═══ Extracted entries ═══
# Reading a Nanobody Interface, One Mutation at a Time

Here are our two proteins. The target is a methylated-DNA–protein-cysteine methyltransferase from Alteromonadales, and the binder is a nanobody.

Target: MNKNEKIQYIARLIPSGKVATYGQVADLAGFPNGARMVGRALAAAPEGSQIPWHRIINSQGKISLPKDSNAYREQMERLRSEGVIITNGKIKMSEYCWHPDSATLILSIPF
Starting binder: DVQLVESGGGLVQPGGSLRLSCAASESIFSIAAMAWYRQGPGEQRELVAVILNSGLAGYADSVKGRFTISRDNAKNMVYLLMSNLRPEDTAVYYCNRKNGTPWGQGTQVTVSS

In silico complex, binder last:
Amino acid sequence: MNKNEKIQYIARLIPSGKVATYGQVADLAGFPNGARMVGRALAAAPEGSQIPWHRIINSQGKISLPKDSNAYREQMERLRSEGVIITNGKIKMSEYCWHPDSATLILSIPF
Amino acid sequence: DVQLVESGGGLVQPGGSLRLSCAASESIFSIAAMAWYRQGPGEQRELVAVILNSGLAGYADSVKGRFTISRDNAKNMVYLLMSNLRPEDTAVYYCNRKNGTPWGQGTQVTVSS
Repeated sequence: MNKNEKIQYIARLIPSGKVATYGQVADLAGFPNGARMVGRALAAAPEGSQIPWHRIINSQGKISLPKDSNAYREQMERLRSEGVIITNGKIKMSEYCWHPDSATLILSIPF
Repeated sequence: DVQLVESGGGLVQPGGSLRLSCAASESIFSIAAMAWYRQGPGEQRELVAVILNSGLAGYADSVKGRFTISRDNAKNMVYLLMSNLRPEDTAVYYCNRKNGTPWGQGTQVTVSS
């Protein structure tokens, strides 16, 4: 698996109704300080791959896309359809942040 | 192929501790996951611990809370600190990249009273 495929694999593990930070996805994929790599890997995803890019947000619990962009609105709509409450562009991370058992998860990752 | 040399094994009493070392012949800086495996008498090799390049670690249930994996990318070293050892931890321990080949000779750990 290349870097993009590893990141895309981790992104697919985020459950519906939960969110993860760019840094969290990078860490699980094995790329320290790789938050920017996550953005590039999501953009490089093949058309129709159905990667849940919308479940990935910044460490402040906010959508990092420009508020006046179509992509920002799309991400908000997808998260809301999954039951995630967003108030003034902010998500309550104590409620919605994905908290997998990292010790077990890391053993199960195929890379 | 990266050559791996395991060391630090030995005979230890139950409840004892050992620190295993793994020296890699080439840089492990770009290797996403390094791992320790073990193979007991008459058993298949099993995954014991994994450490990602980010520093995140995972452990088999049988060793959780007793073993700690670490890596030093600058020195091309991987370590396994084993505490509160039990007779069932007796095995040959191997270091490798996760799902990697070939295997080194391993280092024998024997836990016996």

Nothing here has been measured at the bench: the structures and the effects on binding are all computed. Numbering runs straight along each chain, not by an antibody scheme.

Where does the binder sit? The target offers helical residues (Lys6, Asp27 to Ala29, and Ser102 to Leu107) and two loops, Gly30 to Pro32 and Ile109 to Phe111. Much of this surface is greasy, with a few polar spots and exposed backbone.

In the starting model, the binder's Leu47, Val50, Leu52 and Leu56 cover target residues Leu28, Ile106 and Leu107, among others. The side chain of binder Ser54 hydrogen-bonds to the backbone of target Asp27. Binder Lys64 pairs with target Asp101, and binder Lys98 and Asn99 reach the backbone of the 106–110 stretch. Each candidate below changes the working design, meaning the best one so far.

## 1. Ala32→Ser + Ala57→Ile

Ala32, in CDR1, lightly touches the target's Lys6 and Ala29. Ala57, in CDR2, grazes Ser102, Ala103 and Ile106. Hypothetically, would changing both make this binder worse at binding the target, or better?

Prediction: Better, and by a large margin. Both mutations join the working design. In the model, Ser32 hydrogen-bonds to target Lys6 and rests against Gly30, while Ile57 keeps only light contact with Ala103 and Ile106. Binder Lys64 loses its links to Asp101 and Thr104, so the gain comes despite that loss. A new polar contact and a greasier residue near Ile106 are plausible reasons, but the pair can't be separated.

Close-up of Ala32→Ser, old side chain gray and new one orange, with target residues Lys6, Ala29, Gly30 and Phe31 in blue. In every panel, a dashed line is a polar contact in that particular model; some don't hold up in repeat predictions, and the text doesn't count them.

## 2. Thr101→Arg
═══
═══ Extracted entries ═══
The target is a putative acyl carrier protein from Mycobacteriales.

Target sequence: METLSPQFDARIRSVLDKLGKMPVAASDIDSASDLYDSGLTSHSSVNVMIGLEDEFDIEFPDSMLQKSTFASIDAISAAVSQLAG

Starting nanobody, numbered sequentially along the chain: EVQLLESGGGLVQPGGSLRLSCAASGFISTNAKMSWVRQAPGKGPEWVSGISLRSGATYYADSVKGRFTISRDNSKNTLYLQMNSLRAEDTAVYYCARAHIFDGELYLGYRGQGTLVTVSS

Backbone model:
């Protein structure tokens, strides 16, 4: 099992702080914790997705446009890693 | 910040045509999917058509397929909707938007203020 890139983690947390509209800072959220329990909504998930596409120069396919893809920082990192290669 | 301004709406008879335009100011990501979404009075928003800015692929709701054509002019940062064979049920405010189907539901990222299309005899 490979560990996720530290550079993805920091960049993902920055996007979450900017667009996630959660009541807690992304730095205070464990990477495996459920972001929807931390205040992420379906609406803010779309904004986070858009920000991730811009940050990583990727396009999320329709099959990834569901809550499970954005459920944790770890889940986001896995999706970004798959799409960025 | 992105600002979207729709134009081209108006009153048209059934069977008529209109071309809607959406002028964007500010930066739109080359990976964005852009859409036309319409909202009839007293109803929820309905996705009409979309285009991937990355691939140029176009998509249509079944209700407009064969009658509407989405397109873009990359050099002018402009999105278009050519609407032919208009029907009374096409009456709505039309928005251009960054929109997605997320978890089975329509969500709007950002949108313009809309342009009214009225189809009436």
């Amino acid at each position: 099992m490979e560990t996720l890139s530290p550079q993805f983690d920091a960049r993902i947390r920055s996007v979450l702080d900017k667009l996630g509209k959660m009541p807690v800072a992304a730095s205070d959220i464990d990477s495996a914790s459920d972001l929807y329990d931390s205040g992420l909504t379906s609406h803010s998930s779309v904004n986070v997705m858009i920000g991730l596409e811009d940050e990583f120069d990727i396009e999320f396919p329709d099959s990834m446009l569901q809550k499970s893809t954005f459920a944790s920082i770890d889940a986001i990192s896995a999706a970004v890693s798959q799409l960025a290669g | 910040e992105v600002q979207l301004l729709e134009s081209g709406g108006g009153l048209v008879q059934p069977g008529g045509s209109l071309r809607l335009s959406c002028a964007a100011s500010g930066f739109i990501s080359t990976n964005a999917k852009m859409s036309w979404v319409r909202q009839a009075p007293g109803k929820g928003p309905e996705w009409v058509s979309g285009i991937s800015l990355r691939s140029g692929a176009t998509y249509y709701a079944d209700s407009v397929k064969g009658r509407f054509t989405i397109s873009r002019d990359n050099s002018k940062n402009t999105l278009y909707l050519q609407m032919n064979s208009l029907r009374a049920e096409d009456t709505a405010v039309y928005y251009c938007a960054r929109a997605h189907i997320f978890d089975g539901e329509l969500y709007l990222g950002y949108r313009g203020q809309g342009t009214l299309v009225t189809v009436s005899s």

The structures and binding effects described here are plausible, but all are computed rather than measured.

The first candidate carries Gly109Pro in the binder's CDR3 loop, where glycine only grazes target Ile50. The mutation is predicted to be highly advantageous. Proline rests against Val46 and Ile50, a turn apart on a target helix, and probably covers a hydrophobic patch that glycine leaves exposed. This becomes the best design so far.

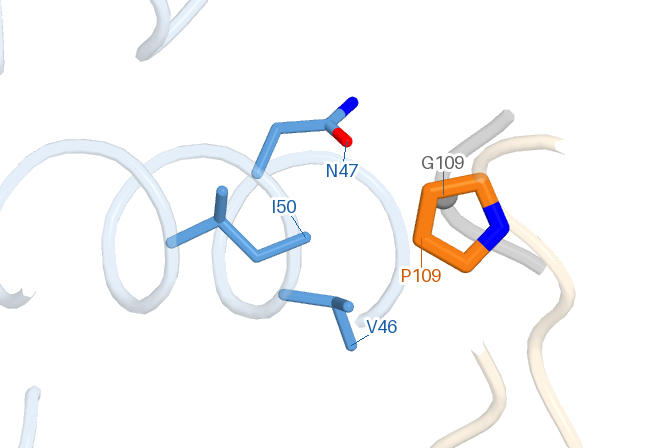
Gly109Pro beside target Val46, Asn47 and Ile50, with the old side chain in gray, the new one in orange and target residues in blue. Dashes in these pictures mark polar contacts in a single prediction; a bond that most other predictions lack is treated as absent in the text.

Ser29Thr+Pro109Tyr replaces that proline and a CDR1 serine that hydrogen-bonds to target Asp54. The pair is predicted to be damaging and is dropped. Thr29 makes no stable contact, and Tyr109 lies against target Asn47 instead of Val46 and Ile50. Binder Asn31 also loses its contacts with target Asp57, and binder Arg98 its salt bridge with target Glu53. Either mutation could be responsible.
═══
Your task — Where the data above reaches the line holding "## 1. Ala32→Ser + Ala57→Ile", begin printing, and stop after the line holding "## 2. Thr101→Arg". Each line must be reproduced exactly, with nothing else added.

Reply —
## 1. Ala32→Ser + Ala57→Ile

Ala32, in CDR1, lightly touches the target's Lys6 and Ala29. Ala57, in CDR2, grazes Ser102, Ala103 and Ile106. Hypothetically, would changing both make this binder worse at binding the target, or better?

Prediction: Better, and by a large margin. Both mutations join the working design. In the model, Ser32 hydrogen-bonds to target Lys6 and rests against Gly30, while Ile57 keeps only light contact with Ala103 and Ile106. Binder Lys64 loses its links to Asp101 and Thr104, so the gain comes despite that loss. A new polar contact and a greasier residue near Ile106 are plausible reasons, but the pair can't be separated.

Close-up of Ala32→Ser, old side chain gray and new one orange, with target residues Lys6, Ala29, Gly30 and Phe31 in blue. In every panel, a dashed line is a polar contact in that particular model; some don't hold up in repeat predictions, and the text doesn't count them.

## 2. Thr101→Arg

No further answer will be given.